::: Data shown

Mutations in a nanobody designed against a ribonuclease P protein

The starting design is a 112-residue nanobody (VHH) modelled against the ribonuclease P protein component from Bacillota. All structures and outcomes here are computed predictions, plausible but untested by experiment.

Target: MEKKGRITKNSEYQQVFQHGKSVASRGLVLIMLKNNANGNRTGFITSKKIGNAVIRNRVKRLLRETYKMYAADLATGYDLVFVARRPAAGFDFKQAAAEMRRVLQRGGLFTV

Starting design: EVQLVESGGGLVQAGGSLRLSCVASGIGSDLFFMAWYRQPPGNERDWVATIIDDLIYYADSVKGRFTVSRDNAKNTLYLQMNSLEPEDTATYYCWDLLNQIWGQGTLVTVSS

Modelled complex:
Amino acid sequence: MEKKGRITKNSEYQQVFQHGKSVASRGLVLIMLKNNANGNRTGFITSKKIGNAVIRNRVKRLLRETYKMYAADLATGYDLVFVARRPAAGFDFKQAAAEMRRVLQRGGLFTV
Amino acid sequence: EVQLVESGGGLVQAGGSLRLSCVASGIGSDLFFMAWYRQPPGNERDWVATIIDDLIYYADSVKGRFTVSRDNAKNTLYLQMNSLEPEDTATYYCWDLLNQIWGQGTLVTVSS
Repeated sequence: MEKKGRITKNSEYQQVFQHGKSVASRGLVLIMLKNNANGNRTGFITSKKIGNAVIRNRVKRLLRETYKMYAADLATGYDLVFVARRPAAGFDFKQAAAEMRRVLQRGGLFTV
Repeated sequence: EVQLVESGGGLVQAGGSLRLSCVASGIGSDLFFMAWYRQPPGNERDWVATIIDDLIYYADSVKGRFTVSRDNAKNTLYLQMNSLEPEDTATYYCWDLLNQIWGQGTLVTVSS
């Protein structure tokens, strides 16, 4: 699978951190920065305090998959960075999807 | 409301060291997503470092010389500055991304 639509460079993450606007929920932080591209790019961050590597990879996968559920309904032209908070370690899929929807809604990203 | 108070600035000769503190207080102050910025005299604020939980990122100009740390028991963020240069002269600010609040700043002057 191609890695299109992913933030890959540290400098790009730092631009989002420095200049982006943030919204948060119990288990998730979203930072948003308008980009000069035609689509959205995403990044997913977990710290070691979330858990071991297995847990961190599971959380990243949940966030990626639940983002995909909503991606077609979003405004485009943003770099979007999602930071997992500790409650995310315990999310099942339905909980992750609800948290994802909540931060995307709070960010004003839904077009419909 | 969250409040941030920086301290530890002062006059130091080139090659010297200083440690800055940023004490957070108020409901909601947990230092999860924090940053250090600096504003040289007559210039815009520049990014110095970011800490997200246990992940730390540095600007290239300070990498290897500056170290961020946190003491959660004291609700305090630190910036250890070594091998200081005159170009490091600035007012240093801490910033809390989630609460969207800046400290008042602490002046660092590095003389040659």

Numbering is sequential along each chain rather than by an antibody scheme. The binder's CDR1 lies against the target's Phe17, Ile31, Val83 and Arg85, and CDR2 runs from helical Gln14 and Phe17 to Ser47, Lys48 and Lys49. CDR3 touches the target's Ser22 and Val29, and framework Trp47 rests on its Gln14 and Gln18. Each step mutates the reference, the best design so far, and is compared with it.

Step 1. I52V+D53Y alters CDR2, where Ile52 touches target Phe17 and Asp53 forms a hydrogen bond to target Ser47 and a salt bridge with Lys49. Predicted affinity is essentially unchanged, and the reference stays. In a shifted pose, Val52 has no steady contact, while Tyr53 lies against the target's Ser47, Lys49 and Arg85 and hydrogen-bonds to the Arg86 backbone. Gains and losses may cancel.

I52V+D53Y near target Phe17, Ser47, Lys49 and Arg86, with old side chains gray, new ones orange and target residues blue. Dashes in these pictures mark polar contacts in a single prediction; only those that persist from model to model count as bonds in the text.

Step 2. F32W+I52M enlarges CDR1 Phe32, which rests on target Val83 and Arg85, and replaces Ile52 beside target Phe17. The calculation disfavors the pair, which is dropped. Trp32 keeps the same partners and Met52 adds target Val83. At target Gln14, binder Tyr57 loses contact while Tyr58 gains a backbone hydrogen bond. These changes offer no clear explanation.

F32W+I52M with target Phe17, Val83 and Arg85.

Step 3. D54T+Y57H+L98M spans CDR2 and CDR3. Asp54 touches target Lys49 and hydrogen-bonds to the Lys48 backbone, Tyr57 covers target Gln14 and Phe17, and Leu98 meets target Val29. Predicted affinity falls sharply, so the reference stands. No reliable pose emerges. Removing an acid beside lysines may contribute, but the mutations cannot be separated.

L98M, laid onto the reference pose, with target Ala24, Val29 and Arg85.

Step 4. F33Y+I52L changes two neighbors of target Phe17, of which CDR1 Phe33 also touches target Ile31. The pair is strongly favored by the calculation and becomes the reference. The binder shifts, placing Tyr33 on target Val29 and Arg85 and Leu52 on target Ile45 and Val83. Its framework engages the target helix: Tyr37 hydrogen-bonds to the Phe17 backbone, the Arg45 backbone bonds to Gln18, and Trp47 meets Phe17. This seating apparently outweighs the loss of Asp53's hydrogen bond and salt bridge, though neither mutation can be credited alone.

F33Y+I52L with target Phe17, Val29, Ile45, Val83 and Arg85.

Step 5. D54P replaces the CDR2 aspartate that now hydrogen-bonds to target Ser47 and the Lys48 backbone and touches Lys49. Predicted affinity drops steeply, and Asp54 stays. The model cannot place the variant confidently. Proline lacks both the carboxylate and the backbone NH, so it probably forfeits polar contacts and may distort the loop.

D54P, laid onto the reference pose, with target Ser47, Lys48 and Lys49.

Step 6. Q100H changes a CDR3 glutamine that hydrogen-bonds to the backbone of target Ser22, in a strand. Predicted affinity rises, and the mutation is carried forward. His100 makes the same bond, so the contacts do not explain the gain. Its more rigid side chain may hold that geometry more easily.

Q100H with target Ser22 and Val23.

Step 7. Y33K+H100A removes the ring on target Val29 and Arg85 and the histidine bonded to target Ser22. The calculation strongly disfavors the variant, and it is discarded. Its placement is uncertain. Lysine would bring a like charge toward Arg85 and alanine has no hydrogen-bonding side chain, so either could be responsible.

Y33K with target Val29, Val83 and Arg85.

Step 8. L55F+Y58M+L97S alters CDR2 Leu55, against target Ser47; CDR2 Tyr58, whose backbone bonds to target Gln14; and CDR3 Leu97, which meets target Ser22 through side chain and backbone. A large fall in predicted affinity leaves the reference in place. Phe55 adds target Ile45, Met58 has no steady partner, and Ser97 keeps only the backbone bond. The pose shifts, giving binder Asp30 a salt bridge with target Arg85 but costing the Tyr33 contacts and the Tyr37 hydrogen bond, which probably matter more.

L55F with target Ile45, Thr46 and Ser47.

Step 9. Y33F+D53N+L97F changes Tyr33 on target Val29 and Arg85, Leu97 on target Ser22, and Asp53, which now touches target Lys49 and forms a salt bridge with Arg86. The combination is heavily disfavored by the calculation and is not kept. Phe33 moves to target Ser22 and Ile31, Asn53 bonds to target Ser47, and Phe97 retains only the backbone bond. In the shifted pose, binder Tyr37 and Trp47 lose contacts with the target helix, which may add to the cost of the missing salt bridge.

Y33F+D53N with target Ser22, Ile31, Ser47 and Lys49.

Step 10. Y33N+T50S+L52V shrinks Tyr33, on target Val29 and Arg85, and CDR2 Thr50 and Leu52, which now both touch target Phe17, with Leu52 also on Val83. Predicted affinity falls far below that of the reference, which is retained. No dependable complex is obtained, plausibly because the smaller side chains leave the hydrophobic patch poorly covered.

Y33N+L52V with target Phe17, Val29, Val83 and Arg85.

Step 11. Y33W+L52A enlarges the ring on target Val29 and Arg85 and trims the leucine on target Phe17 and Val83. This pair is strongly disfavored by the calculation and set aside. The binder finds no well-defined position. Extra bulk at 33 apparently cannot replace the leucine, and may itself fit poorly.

::::::

# Activity:
What lines above contain the word "lies"? Please copy each one.

# Solution below:
Numbering is sequential along each chain rather than by an antibody scheme. The binder's CDR1 lies against the target's Phe17, Ile31, Val83 and Arg85, and CDR2 runs from helical Gln14 and Phe17 to Ser47, Lys48 and Lys49. CDR3 touches the target's Ser22 and Val29, and framework Trp47 rests on its Gln14 and Gln18. Each step mutates the reference, the best design so far, and is compared with it.
Step 1. I52V+D53Y alters CDR2, where Ile52 touches target Phe17 and Asp53 forms a hydrogen bond to target Ser47 and a salt bridge with Lys49. Predicted affinity is essentially unchanged, and the reference stays. In a shifted pose, Val52 has no steady contact, while Tyr53 lies against the target's Ser47, Lys49 and Arg85 and hydrogen-bonds to the Arg86 backbone. Gains and losses may cancel.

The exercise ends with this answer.